On peut donc affirmer que l'impact des événements du 11 septembre 2001 sur les équilibres géopolitiques mondiaux a été marginal, quoique son influence sur le débat stratégique interaméricain fût significatif.
Le discours politique américain après la fin de la guerre froide était axé sur le thème du «New World Order» («nouvel ordre mondial»), qui signifiait la domination unilatérale américaine sur le monde, la mise en place de mécanismes efficaces de régulation de la mondialisation dans ses aspects économiques, juridiques et stratégiques. C'était la période d'émergence des grandes initiatives internationales sur les thèmes les plus divers (droits de l'homme, émancipation de la femme, développement social…).
La notion de «droit d'ingérence», avec ses implications normatives (compétence juridique universelle, justice pénale transfrontalière...), était sur le point de se substituer au vieux principe westphalien de souveraineté nationale.

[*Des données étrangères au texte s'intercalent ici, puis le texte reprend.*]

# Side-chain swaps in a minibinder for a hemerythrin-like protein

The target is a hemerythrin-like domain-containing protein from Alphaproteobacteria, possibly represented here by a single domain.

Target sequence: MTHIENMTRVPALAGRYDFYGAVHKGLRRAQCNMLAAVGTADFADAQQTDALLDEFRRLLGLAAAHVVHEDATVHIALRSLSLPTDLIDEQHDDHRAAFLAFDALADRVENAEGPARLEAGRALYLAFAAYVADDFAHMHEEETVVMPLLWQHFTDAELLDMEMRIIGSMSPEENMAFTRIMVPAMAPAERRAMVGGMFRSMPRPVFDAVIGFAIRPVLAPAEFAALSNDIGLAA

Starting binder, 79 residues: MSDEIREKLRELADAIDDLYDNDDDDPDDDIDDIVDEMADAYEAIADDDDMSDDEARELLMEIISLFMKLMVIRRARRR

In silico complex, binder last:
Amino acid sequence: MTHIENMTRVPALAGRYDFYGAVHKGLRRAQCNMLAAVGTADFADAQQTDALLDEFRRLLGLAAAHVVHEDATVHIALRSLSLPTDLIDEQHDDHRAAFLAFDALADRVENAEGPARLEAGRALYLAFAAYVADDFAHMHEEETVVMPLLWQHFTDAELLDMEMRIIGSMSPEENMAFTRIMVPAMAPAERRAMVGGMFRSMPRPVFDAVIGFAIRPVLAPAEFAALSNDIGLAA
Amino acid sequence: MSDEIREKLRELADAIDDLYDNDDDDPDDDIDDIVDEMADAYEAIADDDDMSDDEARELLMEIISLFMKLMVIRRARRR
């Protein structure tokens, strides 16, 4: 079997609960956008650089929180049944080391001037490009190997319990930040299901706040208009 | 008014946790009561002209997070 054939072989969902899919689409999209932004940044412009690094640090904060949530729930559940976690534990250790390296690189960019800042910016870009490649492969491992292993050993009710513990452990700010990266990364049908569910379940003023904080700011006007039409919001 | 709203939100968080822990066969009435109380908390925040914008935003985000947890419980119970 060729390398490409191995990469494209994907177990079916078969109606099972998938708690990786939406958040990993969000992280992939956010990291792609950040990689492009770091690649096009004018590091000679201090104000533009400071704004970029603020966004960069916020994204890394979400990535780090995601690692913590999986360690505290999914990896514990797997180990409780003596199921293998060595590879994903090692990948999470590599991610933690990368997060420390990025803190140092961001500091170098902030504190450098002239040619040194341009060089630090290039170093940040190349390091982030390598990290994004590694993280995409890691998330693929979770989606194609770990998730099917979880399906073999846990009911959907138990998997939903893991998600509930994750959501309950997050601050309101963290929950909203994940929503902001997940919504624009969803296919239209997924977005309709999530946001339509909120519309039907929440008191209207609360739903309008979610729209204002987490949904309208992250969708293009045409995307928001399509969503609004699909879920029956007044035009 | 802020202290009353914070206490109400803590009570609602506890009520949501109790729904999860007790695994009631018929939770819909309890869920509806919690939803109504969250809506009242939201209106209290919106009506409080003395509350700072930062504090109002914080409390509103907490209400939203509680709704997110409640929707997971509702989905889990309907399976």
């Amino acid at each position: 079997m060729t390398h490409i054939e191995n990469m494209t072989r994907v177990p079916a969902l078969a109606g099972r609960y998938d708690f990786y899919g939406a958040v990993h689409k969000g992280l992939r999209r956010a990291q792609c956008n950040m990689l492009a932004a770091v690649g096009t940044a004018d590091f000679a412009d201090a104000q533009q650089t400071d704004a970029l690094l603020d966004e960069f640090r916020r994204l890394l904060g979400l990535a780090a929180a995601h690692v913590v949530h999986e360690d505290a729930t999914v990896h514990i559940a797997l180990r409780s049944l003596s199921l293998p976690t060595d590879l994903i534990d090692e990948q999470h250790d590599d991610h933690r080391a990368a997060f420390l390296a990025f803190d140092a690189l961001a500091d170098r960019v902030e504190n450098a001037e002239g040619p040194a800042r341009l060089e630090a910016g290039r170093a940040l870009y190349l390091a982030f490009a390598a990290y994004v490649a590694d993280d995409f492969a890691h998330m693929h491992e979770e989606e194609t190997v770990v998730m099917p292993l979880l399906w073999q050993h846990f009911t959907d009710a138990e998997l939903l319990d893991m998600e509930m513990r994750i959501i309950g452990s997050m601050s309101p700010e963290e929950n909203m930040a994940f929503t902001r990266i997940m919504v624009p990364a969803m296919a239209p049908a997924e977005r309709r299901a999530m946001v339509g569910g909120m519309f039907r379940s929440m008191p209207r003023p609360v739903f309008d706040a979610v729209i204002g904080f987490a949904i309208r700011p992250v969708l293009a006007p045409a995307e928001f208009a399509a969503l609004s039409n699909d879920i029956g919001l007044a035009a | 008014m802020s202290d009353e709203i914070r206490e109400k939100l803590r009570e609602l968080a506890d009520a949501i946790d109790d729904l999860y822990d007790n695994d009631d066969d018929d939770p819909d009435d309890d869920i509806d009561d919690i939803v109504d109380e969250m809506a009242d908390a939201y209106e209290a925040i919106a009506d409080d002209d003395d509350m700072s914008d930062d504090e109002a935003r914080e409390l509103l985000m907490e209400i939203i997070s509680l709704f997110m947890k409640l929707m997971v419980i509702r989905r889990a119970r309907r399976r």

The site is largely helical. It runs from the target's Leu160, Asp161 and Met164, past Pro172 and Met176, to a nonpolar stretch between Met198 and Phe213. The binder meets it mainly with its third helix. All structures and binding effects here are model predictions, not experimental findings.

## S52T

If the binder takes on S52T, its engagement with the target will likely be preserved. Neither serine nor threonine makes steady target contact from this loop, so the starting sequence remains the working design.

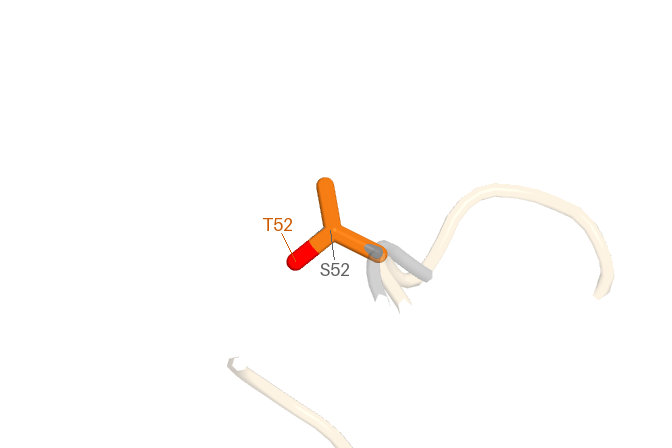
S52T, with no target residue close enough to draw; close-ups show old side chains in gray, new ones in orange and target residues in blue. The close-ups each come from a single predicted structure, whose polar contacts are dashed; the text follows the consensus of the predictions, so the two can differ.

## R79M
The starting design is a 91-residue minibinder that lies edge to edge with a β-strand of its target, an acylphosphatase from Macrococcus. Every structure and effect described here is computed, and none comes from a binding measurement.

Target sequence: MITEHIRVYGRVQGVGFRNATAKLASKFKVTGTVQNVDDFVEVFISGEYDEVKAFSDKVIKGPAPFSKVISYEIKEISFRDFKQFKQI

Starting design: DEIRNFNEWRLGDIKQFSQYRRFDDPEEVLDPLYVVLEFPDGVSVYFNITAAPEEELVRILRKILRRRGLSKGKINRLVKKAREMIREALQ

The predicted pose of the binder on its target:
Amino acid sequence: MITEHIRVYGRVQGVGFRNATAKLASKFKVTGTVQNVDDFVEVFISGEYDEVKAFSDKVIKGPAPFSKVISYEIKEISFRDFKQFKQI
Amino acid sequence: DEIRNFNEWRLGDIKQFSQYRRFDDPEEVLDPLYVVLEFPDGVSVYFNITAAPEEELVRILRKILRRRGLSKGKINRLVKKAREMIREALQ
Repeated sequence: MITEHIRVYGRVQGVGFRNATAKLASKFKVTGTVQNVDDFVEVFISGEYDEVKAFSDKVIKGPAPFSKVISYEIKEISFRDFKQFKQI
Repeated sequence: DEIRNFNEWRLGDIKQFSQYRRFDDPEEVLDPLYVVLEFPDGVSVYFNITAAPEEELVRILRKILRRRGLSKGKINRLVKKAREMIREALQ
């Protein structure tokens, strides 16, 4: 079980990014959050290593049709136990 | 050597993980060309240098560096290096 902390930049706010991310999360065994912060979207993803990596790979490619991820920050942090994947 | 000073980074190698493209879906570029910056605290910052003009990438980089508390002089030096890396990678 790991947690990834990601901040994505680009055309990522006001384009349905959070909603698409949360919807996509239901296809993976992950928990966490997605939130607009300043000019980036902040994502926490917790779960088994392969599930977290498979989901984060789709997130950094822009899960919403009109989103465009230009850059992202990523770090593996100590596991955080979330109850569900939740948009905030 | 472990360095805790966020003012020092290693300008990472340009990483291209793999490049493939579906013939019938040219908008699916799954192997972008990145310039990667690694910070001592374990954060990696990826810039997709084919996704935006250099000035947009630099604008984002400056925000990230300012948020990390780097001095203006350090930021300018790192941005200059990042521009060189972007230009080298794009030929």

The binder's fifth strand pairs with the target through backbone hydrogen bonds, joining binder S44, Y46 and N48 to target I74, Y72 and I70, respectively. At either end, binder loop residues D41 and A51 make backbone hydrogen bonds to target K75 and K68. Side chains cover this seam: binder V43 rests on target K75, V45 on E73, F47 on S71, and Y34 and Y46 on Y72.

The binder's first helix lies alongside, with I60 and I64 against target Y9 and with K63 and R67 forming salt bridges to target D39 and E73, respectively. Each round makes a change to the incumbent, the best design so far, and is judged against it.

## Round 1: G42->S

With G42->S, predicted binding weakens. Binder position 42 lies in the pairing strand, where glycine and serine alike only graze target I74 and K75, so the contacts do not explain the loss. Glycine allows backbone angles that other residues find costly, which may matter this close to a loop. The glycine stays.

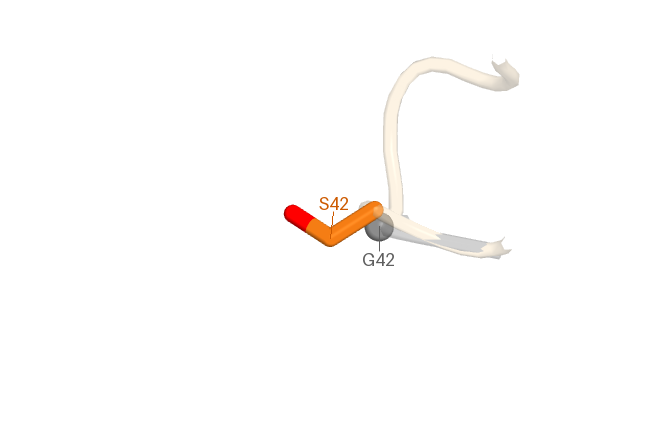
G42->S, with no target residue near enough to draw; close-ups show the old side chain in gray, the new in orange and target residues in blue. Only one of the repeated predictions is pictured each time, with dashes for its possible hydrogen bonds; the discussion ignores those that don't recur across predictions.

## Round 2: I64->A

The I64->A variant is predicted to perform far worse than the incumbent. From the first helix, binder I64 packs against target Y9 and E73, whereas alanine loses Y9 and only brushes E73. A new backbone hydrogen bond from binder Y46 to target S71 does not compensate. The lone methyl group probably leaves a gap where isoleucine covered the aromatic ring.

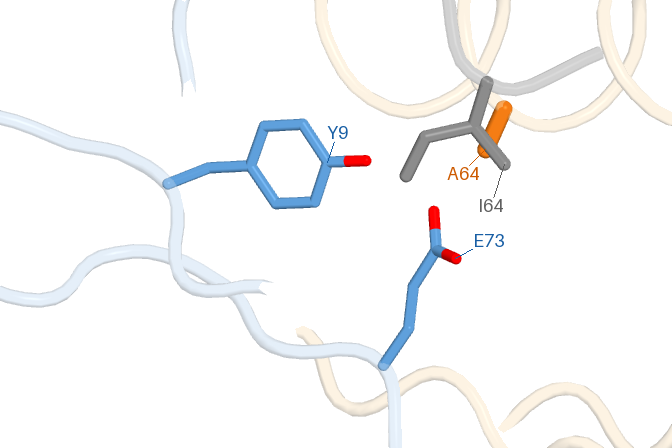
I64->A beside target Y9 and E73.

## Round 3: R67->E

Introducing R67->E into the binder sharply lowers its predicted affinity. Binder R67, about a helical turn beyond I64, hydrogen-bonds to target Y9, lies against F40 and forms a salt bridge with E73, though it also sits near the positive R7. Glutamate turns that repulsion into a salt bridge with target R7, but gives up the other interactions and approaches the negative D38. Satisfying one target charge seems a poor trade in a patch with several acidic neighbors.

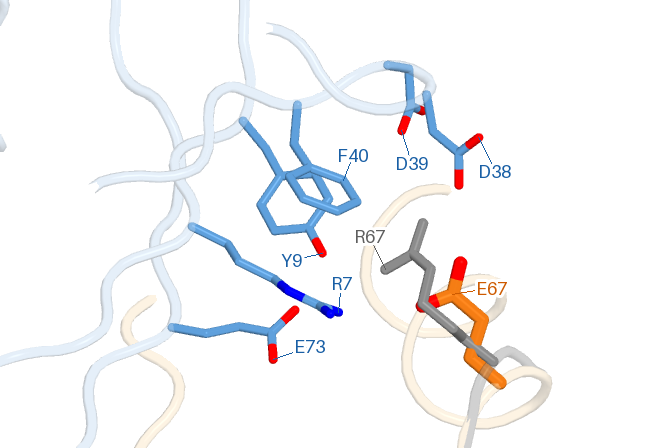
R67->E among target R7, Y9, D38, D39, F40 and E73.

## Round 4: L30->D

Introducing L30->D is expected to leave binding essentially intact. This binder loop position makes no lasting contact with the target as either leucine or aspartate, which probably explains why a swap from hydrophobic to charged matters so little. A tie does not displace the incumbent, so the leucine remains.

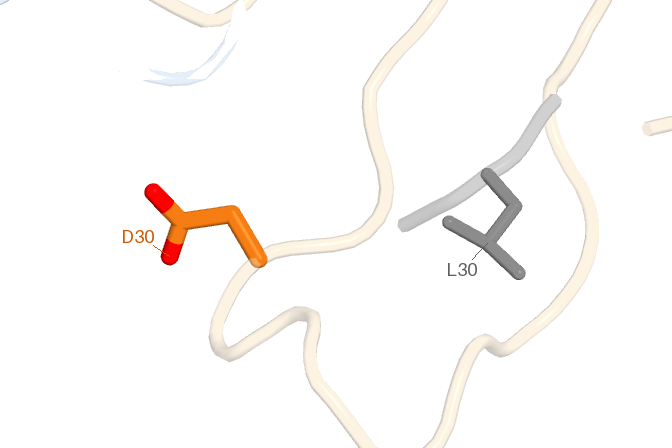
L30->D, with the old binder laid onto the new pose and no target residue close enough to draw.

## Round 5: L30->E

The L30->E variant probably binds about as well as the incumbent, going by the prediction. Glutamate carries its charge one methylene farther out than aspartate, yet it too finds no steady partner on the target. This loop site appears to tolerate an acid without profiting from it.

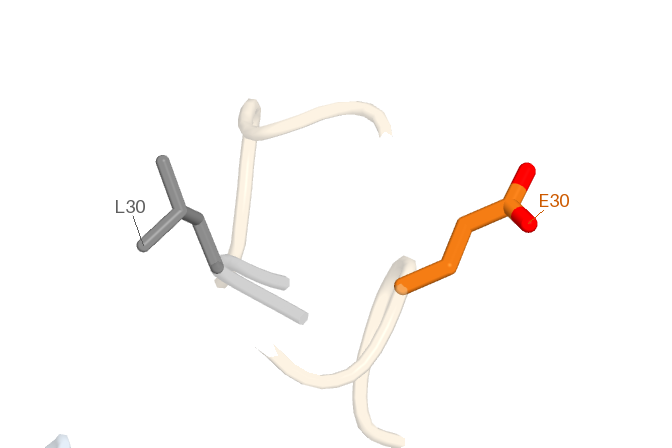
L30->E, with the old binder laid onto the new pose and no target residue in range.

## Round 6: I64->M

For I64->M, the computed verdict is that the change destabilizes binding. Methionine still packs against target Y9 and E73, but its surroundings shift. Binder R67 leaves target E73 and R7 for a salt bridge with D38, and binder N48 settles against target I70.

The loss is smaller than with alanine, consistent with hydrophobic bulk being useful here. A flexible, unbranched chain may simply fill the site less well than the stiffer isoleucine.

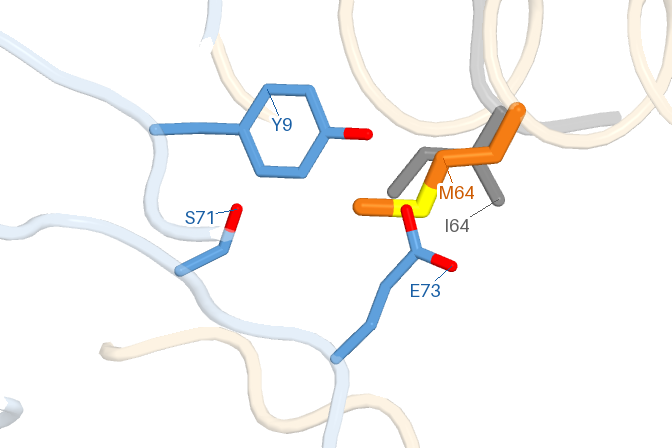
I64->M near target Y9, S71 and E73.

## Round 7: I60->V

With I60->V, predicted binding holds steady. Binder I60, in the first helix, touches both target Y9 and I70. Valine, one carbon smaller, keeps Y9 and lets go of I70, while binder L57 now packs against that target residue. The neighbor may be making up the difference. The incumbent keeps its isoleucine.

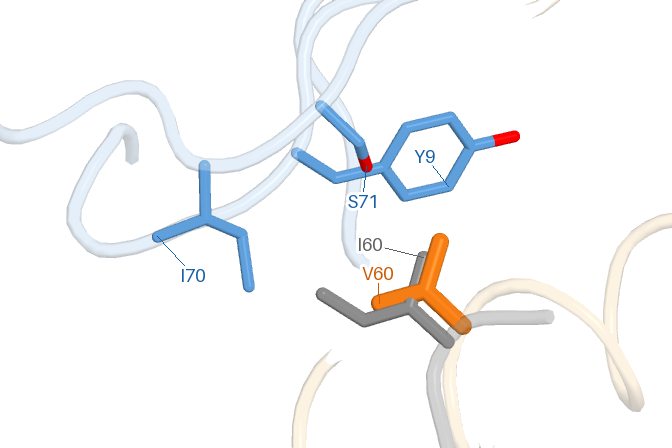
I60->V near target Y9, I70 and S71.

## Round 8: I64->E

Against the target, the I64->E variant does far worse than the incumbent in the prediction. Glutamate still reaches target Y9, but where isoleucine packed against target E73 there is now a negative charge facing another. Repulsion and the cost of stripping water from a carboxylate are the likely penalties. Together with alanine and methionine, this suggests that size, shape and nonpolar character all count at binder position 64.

Ce que le 11-Septembre a changé est l'affaissement de ce paradigme de nouvel ordre mondial au profit de la réhabilitation des schèmes classiques du nationalisme américain, dans sa version missionnaire universelle à l'époque de Bush junior, puis dans sa version patriotique populiste sous le règne de Trump.
L'administration d'Obama et sa continuité actuelle n'ont pu assumer ce débat stratégique de grande importance.
Si l'idée du leadership américain a été sauvegardée, son élaboration conceptuelle fait toujours défaut face aux deux grandes problématiques posées aujourd'hui dans le contexte stratégique: la position à adopter vis-à-vis du dispositif d'alliance transatlantique (L'Europe, le Japon et la Corée du Sud) et le défi relatif à la montée des puissances contestataires de l'hégémonie américaine (la Chine et la Russie essentiellement).
L'héritage des deux dernières administrations républicaines, fort différentes dans leurs orientations et leurs priorités, est la volonté de se désister de l'ordre mondial façonné par les États-Unis eux-mêmes après la Seconde Guerre mondiale, sans pour autant lui en substituer un autre. Quant aux démocrates, ils sont soucieux de revenir aux bases du partenariat occidental et aux normes de l'ordre mondial libéral, mais ils sont incapables de cerner ces principes référentiels dans l'échiquier stratégique international.
Seyid Ould Bah est professeur de philosophie et sciences sociales à l’université de Nouakchott, Mauritanie, et chroniqueur dans plusieurs médias. Il est l’auteur de plusieurs livres de philosophie et pensée politique et stratégique.